The first time I visited New York City was in October, 2001, just one and a half months after the attacks on the World Trade Center. Someone got me tickets to see Bjork at Radio City Music Hall and, while I considered it, I decided NOTHING was keeping me from seeing that show. I flew into Long Island and took the train to Grand Central Station, watching the Manhattan skyline grow from an unimpressive, distant outline from far away, into this mostrous, unimaginable beast.
Emerging from the underground bustle and chaos that is Grand Central onto the loudest street I’d ever been on was indescribable. I could hear the hum of this big, intricate machine in the sounds that consumed me. There were people and cars and buildings everywhere.

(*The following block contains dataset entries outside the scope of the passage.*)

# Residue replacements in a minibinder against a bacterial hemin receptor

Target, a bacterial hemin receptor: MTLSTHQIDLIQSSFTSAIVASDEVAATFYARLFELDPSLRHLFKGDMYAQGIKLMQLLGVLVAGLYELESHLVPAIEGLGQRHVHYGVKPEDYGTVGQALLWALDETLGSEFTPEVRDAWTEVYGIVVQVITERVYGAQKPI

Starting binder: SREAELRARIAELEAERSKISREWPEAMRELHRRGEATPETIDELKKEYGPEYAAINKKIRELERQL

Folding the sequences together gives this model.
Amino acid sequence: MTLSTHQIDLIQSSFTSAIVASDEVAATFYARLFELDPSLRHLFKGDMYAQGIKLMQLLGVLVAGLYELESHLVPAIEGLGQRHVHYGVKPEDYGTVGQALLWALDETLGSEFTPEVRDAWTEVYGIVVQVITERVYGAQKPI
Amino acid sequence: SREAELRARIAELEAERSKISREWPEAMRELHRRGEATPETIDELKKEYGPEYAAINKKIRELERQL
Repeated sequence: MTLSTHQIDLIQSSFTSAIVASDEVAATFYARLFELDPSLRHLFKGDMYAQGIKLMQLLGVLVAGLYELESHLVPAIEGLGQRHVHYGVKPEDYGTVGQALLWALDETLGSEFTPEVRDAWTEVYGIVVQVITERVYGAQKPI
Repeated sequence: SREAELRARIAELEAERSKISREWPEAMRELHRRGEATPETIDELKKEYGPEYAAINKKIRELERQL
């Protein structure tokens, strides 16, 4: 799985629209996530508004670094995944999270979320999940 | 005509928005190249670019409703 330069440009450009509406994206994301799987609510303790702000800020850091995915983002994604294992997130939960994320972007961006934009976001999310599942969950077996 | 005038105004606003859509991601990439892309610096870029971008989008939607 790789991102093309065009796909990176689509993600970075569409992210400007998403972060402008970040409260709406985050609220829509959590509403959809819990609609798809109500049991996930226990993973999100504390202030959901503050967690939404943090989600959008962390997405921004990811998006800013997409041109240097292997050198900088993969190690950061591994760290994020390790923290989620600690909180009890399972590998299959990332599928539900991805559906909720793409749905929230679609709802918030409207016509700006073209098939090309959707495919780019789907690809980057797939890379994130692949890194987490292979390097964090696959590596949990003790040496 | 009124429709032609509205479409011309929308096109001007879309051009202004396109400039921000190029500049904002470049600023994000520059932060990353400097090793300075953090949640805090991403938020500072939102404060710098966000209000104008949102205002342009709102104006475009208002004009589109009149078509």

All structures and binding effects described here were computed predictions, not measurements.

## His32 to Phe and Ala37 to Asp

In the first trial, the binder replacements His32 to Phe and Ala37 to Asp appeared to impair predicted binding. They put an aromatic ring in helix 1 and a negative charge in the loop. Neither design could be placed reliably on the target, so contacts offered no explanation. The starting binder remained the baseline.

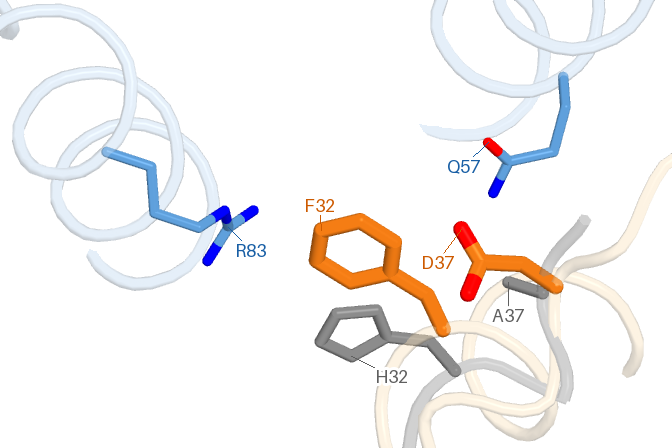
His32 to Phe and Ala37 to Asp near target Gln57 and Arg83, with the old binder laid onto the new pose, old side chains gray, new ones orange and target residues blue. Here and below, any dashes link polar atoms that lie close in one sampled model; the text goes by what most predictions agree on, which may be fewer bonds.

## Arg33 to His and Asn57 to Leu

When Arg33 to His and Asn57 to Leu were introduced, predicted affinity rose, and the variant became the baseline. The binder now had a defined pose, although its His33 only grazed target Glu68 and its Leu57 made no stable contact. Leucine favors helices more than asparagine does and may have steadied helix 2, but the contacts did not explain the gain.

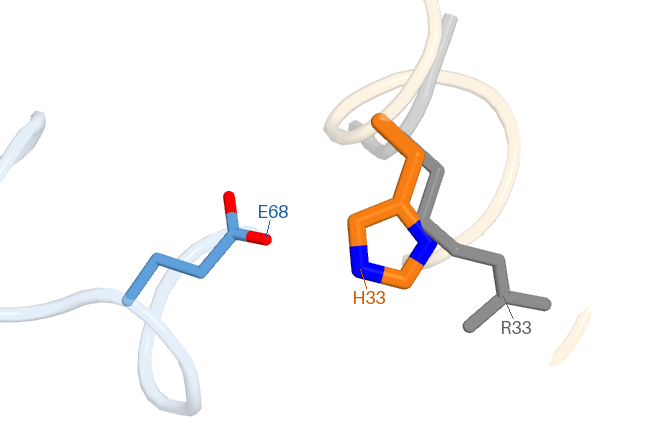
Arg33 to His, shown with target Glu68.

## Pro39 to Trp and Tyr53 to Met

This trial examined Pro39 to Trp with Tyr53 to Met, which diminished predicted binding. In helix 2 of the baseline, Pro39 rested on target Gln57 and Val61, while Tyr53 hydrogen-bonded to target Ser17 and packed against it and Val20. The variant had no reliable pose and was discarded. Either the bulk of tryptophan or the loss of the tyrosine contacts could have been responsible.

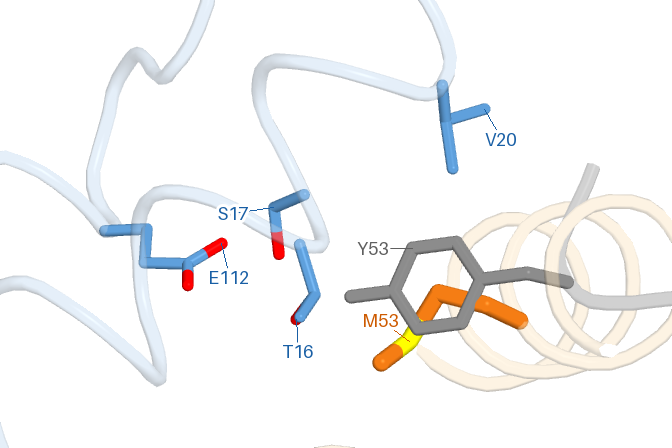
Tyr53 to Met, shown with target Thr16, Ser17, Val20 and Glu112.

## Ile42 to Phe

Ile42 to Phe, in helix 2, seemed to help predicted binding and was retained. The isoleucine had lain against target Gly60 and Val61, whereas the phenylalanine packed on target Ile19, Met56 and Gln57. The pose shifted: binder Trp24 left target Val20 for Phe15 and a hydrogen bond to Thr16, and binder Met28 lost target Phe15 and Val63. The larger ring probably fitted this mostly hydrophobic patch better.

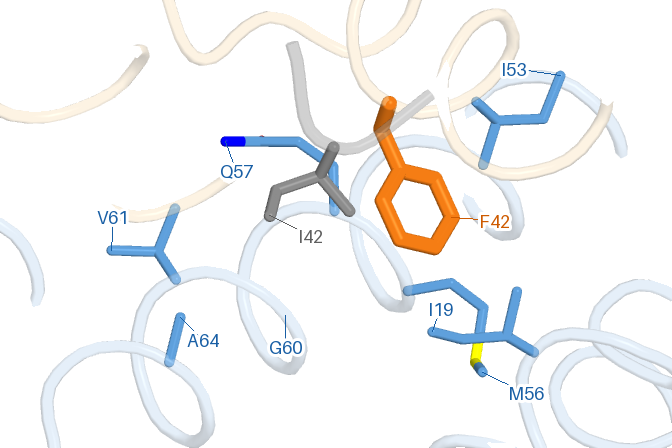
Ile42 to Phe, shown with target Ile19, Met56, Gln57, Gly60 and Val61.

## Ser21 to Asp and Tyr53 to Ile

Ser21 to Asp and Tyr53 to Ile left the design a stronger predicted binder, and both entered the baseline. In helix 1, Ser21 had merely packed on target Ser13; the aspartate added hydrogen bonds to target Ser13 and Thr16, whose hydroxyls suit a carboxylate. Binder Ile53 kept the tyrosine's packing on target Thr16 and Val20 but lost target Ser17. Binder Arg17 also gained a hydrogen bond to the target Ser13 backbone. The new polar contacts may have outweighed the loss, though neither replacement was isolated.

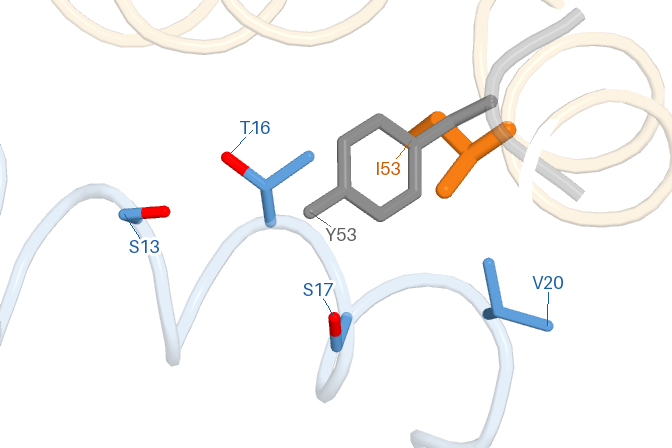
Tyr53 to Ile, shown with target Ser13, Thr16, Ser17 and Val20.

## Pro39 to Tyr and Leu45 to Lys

“My God, the streets are empty.” So spoke my companion, who’d been to New York countless times before, as we walked and looked for available taxis. We were able to find one fairly quickly. Once in the back seat I found, along with the rules and a list of commitements to the rider by the city-approved cab service, a poster with a smiling man’s face on it.
“I MISS MY DADDY,” it read. “Last seen on Fl. #56 of WTC Tower 2.” Another photo with his smiling, petite wife. His address and phone number and his name was listed. Now, three years later I’ve forgotten his name.
Times Square, which we visited that first night, was draped in white. Many of the ads associated with Times Square were covered or missing. All the lights seemed dim. Though the people seemed abundant, they looked nothing but lost. And not that touristy heel-spinning, I mean they looked like they had no idea where they were going or how they were going to get there. They all moved just from habit. I couldn’t get a sense of anyone while I was there. Restaurants sat empty, chairs all tucked neatly under tables, the wild-haired owners or chefs with clean hands would be on the stoops offering half-off for two entrees. It looked like everyone was staying home. That, or they were dead.
The Bjork show was a phenomenal event that I’ll be forever grateful for having the oppurtunity to see. I was in a desperately volatile place that month–that year–and was moved to tears and sobs at the sound of her voice. The symphany, the Icelandic choir, her being completely MAGIC and shit was too much. I broke down like a Yugo. It was a little ugly. But not as ugly as the brutal girl-fight that happened while we were in line outside.
That entire trip was surreal. I was there so soon after the place had been devestated, doing what I was told might help, seeing plays and eating out and spending money to try to fix some of these fresh wounds, even just the tiniest little bit. But it all felt wrong. I felt like I was partying at a big-ass funeral. Having cocktails during the wake.
I’ve been back to New York since that trip, later spending time in both Brooklyn and Manhattan. I was happy to find New York had gotten her the groove I’d heard so much about back. But when I was there the first time, in October, 2001 I visited a ghost town. They all say you’ll never forget the first time you visit New York City. They are right. I will always remember New York as the biggest, shiniest, saddest place I’ve ever been.